### The problem
Images in the entries are to be skipped, and everything else is to be written out exactly.
===== Supplied data =====
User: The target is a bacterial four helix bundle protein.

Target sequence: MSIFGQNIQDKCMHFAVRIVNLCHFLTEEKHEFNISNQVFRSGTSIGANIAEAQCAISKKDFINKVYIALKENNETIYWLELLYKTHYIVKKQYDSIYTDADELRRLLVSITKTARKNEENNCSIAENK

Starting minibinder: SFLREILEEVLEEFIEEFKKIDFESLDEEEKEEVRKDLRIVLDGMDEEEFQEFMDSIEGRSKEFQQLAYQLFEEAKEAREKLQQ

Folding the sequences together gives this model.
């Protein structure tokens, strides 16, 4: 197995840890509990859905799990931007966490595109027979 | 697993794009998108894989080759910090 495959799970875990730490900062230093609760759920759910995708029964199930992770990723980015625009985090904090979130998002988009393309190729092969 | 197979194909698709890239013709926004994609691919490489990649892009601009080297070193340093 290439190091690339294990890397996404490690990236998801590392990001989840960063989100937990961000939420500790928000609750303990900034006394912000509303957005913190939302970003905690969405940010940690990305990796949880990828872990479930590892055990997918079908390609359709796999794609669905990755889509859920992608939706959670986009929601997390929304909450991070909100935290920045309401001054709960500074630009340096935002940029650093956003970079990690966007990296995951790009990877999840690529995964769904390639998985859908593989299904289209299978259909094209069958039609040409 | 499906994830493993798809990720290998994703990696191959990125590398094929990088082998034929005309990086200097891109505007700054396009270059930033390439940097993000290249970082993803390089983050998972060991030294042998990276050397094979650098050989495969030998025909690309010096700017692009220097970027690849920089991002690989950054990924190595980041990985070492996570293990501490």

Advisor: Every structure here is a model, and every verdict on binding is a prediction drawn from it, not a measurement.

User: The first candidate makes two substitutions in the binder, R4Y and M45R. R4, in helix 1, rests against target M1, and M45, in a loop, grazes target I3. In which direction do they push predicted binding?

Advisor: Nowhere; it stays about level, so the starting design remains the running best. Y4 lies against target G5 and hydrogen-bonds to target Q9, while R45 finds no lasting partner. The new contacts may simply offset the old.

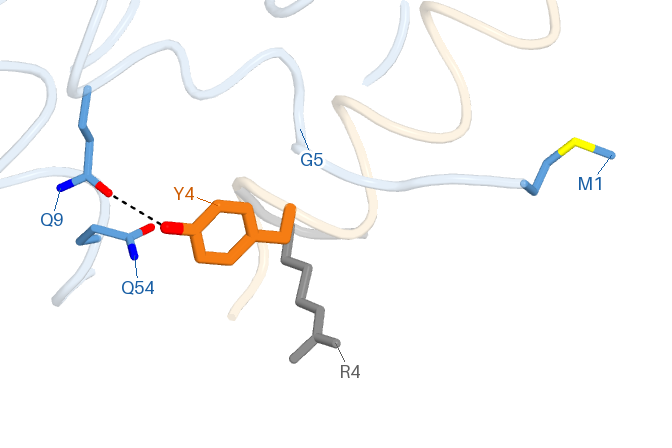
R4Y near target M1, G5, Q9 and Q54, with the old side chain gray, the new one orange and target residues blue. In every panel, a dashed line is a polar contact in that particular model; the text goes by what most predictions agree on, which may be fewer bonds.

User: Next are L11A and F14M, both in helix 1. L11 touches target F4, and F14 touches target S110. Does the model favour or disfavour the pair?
=====
### Result
User: The target is a bacterial four helix bundle protein.

Target sequence: MSIFGQNIQDKCMHFAVRIVNLCHFLTEEKHEFNISNQVFRSGTSIGANIAEAQCAISKKDFINKVYIALKENNETIYWLELLYKTHYIVKKQYDSIYTDADELRRLLVSITKTARKNEENNCSIAENK

Starting minibinder: SFLREILEEVLEEFIEEFKKIDFESLDEEEKEEVRKDLRIVLDGMDEEEFQEFMDSIEGRSKEFQQLAYQLFEEAKEAREKLQQ

Folding the sequences together gives this model.
């Protein structure tokens, strides 16, 4: 197995840890509990859905799990931007966490595109027979 | 697993794009998108894989080759910090 495959799970875990730490900062230093609760759920759910995708029964199930992770990723980015625009985090904090979130998002988009393309190729092969 | 197979194909698709890239013709926004994609691919490489990649892009601009080297070193340093 290439190091690339294990890397996404490690990236998801590392990001989840960063989100937990961000939420500790928000609750303990900034006394912000509303957005913190939302970003905690969405940010940690990305990796949880990828872990479930590892055990997918079908390609359709796999794609669905990755889509859920992608939706959670986009929601997390929304909450991070909100935290920045309401001054709960500074630009340096935002940029650093956003970079990690966007990296995951790009990877999840690529995964769904390639998985859908593989299904289209299978259909094209069958039609040409 | 499906994830493993798809990720290998994703990696191959990125590398094929990088082998034929005309990086200097891109505007700054396009270059930033390439940097993000290249970082993803390089983050998972060991030294042998990276050397094979650098050989495969030998025909690309010096700017692009220097970027690849920089991002690989950054990924190595980041990985070492996570293990501490």

Advisor: Every structure here is a model, and every verdict on binding is a prediction drawn from it, not a measurement.

User: The first candidate makes two substitutions in the binder, R4Y and M45R. R4, in helix 1, rests against target M1, and M45, in a loop, grazes target I3. In which direction do they push predicted binding?

Advisor: Nowhere; it stays about level, so the starting design remains the running best. Y4 lies against target G5 and hydrogen-bonds to target Q9, while R45 finds no lasting partner. The new contacts may simply offset the old.

R4Y near target M1, G5, Q9 and Q54, with the old side chain gray, the new one orange and target residues blue. In every panel, a dashed line is a polar contact in that particular model; the text goes by what most predictions agree on, which may be fewer bonds.

User: Next are L11A and F14M, both in helix 1. L11 touches target F4, and F14 touches target S110. Does the model favour or disfavour the pair?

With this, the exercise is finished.